Jumlah dan keragaman mikroorganisme merupakan salah satu faktor yang
perlu untuk diketahui. Dengan mengetahui total populasi dan keragamannya di
tanah gambut alami dan gambut yang telah didrainase, maka dapat diketahui
masing- masing faktor pendukung dan penghambat pada kedua kondisi lahan
gambut tersebut beserta aktivitas di dalamnya.
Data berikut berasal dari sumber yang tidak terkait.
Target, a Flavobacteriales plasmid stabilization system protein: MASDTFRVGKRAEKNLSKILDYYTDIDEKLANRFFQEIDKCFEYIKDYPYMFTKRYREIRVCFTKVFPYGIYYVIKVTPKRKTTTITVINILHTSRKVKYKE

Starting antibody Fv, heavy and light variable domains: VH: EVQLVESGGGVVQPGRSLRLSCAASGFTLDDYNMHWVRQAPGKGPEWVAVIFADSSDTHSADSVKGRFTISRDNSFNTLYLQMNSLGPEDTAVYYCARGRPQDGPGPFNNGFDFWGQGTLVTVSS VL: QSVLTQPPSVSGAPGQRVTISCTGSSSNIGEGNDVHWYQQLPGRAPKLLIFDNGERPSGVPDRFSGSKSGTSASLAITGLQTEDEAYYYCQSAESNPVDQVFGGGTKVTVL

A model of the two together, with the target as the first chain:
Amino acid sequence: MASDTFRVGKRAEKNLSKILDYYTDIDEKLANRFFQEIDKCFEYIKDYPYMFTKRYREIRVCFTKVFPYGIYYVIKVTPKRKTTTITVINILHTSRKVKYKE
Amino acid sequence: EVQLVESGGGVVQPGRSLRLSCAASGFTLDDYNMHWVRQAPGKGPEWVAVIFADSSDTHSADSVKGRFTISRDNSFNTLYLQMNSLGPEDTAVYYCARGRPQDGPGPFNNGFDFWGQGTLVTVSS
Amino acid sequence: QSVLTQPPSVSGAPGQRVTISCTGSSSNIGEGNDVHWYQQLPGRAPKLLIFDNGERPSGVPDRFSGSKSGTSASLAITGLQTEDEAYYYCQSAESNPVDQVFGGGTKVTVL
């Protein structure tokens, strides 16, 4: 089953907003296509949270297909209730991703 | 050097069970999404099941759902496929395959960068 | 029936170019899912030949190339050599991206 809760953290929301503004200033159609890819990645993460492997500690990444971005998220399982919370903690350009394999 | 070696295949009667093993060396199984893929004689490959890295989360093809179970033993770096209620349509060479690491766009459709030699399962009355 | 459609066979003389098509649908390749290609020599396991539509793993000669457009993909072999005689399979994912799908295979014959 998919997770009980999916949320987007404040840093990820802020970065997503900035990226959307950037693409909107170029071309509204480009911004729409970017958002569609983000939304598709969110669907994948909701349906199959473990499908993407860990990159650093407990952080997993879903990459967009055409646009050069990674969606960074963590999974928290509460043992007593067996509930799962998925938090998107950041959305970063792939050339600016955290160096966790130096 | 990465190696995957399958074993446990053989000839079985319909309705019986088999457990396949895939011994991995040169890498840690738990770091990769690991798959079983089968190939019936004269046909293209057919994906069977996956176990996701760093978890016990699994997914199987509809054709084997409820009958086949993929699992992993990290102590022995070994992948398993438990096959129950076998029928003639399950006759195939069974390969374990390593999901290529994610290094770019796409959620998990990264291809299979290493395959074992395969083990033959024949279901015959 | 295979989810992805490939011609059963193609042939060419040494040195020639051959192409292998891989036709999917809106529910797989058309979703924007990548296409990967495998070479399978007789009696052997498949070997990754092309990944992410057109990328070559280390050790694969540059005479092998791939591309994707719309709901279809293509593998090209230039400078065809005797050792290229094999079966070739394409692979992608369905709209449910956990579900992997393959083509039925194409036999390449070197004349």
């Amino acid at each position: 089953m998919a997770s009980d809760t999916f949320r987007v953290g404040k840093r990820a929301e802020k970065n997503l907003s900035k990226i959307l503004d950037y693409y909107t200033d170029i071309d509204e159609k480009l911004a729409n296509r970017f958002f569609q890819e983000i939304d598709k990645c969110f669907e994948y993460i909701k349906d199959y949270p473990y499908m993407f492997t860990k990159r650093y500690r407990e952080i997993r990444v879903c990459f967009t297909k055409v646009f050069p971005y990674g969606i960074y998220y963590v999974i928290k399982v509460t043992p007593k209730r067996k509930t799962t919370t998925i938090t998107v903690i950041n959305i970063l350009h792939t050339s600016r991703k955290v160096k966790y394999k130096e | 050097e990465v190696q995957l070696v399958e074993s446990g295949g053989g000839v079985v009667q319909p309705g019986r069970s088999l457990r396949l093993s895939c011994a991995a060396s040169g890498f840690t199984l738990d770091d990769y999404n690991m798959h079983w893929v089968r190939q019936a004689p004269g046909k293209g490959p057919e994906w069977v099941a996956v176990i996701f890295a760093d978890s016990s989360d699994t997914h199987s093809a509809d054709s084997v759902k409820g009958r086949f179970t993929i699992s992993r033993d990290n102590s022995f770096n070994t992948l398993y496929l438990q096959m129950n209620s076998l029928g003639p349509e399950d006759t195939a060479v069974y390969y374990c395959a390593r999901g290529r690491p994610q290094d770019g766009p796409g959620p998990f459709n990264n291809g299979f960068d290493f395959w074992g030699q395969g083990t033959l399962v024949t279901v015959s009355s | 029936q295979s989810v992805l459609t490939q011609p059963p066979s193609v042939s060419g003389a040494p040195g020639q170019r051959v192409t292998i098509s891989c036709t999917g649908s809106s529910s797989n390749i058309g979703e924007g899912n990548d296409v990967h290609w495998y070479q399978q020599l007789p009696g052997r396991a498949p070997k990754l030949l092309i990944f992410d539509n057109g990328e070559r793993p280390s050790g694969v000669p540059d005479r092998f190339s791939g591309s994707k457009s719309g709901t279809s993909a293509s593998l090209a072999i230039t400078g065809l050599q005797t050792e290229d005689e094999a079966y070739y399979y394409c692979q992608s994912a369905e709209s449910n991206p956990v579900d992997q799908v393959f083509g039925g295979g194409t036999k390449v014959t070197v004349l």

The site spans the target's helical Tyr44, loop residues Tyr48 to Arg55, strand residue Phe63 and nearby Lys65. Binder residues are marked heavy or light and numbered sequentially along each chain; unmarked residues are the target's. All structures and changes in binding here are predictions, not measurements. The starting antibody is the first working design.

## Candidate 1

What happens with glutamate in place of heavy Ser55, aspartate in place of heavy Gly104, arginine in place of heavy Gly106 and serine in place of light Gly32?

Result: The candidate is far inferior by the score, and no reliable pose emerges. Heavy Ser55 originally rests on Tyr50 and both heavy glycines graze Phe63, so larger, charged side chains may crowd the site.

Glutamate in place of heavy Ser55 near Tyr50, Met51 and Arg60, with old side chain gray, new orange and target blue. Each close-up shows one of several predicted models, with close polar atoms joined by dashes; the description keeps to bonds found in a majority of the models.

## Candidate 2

Dengan demikian dapat dilakukan
pengembangan lanjutan untuk lahan gambut alami dan yang telah didrainase
khususnya terhadap sifat biologis yang hingga saat ini belum banyak diteliti.
Berdasarkan uraian di atas, penulis telah melakukan penelitian dengan judul
‗Populasi dan Keragaman Mikroorganisme Tanah Gambut Alami dan
Setelah Didrainase’.

1.2 Tujuan Penelitian
Penelitian ini dilakukan dengan tujuan untuk mengetahui total populasi dan

keragaman mikroorganisme di lahan gambut alami dan setelah didrainase
sehingga diketahui perubahan karakter biologis lahan gambut setelah didrainase.